The thing about a theme is that the first use of the theme by an untrained administrator has the potential to make it less accessible. I once did extensive one-on-one training for a colleague for whom the university web team had built an accessible WordPress university staff news site only to find years later that she wasn’t writing alt-text for any of the hundreds of photos she had uploaded.
A theme can only be as accessible as it is finally approved and uploaded to the WordPress Theme Directory so the tag accessibility-ready was devised. The team worked to create a well defined list of accessibility specifications for theme creators and for theme checkers. At WordCamps and online the Accessibility Team did training for theme checkers. At last the process was in place but it did need some ironing out.
Cities
While this process was happening I began speaking at WordCamps about the need for accessible themes and explaining what that meant in as simple a fashion as possible. Instead of waiting for the community to respond I thought I’d start things rolling by asking people in the accessibility community if they would contribute a theme and that would lead by example. I called the project Cities as the idea was to encourage people in various cities where accessibility meetups existed to support the project.
I was very pleased when several people responded and said they’d build themes. The first theme was built by Anna Belle Leiserson, A11 Y’all, representing Nashville, and it took months to get it through the process and make it into the WordPress Theme Directory with the accessibility-ready tag. My apologies to Anna Belle for patiently waiting, but that theme really helped point out the bottlenecks in the process.
Though the Cities project only yielded a few themes the publicity from it went far and wide.
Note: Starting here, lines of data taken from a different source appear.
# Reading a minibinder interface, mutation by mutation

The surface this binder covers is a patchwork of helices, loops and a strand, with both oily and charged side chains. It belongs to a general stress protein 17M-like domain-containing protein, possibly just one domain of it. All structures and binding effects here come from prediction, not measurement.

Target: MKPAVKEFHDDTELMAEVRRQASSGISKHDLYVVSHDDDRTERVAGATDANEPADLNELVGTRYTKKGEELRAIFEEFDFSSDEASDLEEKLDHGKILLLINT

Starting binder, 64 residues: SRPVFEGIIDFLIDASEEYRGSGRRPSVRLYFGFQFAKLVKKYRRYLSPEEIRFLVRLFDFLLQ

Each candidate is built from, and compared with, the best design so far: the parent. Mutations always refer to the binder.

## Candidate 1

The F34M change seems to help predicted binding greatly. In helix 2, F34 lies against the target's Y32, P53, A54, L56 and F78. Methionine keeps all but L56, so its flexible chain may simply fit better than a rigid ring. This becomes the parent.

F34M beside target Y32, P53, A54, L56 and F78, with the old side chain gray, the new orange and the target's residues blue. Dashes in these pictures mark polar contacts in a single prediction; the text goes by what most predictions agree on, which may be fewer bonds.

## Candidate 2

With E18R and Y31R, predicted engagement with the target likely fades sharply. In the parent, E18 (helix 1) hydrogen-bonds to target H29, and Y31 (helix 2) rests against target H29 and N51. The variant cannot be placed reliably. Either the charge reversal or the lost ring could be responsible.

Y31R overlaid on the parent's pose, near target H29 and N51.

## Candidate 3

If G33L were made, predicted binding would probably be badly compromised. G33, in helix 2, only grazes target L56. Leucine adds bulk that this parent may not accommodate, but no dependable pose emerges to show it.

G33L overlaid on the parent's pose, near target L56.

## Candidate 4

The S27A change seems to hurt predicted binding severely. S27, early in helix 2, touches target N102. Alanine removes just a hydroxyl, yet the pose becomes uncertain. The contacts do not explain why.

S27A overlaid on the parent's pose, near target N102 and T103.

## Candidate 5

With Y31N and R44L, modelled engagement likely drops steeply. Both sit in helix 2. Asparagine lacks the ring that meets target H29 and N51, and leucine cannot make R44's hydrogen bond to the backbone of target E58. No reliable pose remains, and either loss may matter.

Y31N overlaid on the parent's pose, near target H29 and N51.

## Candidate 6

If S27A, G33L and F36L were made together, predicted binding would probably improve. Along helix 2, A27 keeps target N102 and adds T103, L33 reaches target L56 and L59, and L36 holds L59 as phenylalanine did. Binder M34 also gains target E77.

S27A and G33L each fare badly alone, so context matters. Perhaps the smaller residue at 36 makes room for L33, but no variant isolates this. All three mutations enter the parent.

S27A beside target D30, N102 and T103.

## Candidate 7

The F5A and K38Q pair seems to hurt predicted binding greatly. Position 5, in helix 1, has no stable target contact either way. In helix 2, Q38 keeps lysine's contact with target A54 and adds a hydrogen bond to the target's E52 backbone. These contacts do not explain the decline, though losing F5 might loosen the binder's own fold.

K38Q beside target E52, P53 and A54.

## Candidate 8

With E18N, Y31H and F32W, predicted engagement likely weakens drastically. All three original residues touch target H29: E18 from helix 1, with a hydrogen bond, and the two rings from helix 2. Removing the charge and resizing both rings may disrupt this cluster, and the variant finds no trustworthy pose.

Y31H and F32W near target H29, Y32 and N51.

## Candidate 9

Only this year at the 2017 CSUN conference I was asked how the project was going. So it had an effect on the community.
Success!
Today if you do a search for accessibility-ready tagged themes in the WordPress Theme Directory the number is one hundred and thirty four including this year’s theme from WordPress, Twenty Seventeen. I switched to it a few days ago and was so proud to see the accessibility-ready tag.
I look forward to experimenting with Twenty Seventeen. For instance, I really need to understand the logic of the hero picture. Support forums are full of comments about the issue. I love the WordPress community! Congratulations to the WordPress Accessibility Team and much thanks to the WordPress community for continuing to make great progress on accessibility. Oh, and if you have an idea for an accessibility-ready theme you’d like to build, it can’t hurt to have one hundred and thirty five!